:: MATERIAL FOR THE TASK ::
§
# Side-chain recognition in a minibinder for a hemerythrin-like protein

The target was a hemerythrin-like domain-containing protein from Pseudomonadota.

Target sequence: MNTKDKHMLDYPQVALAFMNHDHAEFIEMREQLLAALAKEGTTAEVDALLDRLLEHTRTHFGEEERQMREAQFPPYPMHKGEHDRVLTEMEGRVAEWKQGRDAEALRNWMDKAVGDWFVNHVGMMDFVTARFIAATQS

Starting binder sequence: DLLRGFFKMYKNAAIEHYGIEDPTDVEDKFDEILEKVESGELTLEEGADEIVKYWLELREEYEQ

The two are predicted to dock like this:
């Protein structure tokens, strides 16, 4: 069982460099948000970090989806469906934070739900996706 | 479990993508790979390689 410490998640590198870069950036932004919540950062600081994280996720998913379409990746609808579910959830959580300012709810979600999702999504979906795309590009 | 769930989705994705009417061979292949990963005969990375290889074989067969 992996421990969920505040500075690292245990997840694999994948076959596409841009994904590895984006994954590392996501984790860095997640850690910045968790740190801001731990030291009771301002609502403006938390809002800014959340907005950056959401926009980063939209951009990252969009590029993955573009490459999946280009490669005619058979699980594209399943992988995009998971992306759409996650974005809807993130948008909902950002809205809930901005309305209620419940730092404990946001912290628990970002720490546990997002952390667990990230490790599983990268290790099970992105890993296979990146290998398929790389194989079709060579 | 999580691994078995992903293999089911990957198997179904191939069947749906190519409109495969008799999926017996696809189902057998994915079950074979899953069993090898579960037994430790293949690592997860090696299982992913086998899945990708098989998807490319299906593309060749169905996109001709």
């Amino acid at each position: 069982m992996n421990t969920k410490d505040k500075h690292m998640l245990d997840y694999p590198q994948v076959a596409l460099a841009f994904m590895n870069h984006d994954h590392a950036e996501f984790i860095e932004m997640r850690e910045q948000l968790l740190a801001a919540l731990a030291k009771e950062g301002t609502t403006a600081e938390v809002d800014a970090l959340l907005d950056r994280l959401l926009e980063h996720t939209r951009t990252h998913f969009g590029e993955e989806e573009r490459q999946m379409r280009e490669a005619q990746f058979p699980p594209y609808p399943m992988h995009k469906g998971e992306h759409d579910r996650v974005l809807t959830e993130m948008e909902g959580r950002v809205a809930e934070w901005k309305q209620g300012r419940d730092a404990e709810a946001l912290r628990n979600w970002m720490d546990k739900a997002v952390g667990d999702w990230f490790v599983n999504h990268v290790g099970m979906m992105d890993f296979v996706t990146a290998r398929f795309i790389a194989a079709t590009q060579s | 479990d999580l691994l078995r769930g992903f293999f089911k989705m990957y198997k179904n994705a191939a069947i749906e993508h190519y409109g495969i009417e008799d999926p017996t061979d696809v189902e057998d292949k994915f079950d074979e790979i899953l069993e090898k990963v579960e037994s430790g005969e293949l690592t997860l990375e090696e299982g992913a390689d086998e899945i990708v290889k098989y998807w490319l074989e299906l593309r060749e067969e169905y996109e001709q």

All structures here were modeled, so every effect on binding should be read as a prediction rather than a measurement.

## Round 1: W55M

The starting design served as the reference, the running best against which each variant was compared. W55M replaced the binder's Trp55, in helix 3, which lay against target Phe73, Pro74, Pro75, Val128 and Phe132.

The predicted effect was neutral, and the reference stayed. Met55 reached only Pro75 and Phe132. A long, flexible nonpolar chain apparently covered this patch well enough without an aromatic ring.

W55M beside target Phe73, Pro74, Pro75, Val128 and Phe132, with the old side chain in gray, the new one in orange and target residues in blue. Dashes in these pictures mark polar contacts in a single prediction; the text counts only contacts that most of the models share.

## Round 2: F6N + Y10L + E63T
§
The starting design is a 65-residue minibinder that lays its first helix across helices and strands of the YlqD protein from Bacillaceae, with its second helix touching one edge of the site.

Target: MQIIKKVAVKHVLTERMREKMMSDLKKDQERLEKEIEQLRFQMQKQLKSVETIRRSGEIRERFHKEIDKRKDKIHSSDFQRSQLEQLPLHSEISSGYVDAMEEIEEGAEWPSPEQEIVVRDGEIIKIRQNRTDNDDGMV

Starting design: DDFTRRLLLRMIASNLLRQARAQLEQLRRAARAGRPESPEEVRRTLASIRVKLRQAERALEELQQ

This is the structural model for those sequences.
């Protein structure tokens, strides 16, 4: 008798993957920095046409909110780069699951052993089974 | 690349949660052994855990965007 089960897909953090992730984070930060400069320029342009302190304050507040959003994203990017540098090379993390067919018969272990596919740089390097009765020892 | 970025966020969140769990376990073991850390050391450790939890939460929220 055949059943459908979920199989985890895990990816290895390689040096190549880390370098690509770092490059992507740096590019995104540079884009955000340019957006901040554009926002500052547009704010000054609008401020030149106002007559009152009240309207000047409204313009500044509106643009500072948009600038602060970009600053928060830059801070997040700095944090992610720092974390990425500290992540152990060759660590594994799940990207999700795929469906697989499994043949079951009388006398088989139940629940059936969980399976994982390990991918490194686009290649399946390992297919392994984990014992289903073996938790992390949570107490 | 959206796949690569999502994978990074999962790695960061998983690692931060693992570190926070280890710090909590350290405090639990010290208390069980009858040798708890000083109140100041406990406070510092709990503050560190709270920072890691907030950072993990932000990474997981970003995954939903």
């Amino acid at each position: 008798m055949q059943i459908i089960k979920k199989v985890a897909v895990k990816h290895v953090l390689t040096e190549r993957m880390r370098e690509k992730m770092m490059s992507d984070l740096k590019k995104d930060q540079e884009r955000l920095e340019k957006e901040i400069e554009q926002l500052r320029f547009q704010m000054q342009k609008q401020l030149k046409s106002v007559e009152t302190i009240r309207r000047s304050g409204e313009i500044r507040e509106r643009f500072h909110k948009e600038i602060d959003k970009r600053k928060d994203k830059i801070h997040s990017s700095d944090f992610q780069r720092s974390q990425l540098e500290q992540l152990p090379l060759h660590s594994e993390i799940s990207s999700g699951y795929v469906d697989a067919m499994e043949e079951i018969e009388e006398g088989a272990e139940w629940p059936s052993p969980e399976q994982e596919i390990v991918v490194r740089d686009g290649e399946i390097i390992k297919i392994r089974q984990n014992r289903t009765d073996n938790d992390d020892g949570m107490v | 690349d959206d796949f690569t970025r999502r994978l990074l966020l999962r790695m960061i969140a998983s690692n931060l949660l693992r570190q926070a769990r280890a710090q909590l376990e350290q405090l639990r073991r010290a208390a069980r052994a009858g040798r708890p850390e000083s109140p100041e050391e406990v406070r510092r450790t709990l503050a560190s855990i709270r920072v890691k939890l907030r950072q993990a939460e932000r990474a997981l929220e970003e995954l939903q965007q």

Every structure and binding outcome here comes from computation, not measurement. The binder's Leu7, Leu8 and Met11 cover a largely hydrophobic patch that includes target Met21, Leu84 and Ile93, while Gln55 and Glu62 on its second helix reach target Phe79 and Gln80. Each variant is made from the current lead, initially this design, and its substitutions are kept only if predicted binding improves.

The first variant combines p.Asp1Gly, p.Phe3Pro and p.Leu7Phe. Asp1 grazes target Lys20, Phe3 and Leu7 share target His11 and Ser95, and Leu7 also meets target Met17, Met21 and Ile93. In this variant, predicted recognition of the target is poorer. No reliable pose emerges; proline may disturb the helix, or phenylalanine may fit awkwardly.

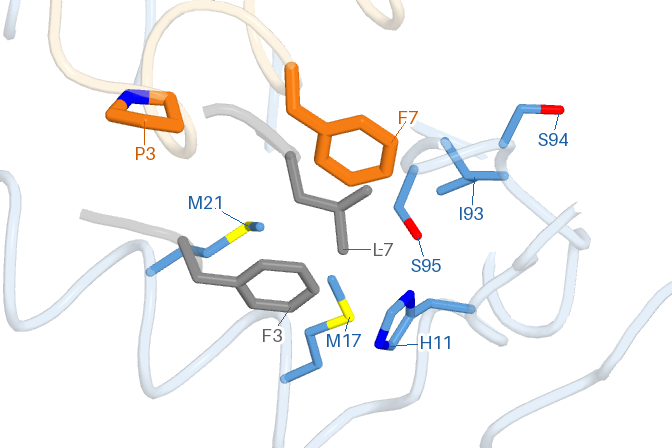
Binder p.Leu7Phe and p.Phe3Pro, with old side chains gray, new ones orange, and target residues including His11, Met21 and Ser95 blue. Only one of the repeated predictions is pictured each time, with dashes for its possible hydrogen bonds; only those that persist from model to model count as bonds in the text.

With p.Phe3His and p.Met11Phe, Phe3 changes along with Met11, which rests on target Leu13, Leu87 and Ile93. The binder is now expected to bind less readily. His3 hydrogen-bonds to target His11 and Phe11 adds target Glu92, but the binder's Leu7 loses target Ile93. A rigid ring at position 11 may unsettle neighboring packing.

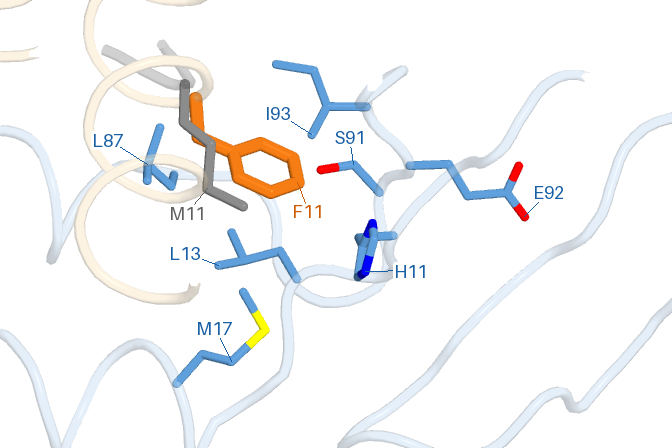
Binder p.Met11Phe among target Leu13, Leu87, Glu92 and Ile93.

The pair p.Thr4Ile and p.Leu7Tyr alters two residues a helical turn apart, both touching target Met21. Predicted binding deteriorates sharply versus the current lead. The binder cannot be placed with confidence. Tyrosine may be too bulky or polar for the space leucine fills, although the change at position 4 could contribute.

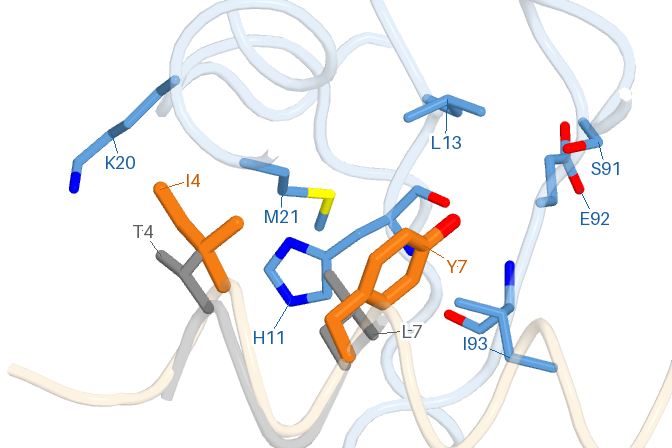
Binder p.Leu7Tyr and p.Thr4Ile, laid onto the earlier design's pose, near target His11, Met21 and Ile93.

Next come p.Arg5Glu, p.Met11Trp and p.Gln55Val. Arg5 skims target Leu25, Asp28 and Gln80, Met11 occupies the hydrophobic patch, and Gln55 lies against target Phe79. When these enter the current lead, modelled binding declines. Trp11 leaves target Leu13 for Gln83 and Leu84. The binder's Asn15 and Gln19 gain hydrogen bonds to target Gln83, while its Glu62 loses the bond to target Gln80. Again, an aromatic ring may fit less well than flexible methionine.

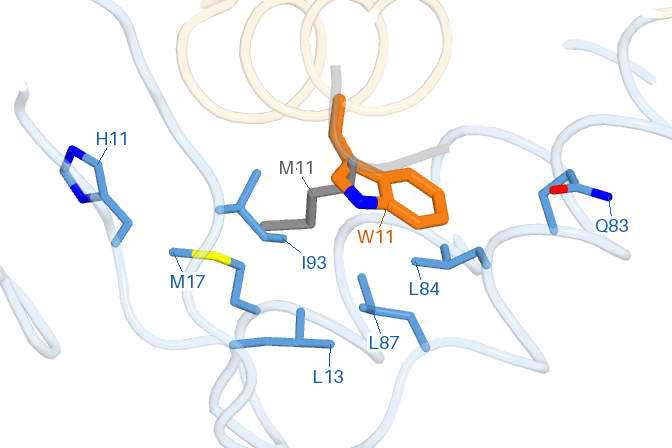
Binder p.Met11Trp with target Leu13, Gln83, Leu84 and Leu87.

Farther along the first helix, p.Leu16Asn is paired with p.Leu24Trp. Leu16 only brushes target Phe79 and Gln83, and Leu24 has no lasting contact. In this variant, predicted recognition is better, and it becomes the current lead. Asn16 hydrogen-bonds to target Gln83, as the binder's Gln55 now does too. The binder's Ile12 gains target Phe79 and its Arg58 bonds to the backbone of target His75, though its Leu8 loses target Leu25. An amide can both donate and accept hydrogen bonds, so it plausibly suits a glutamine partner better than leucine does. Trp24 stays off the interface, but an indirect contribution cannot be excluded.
§
Work out the number of lines in the records that contain the string "cannot". Nothing but that number should be sent back.

2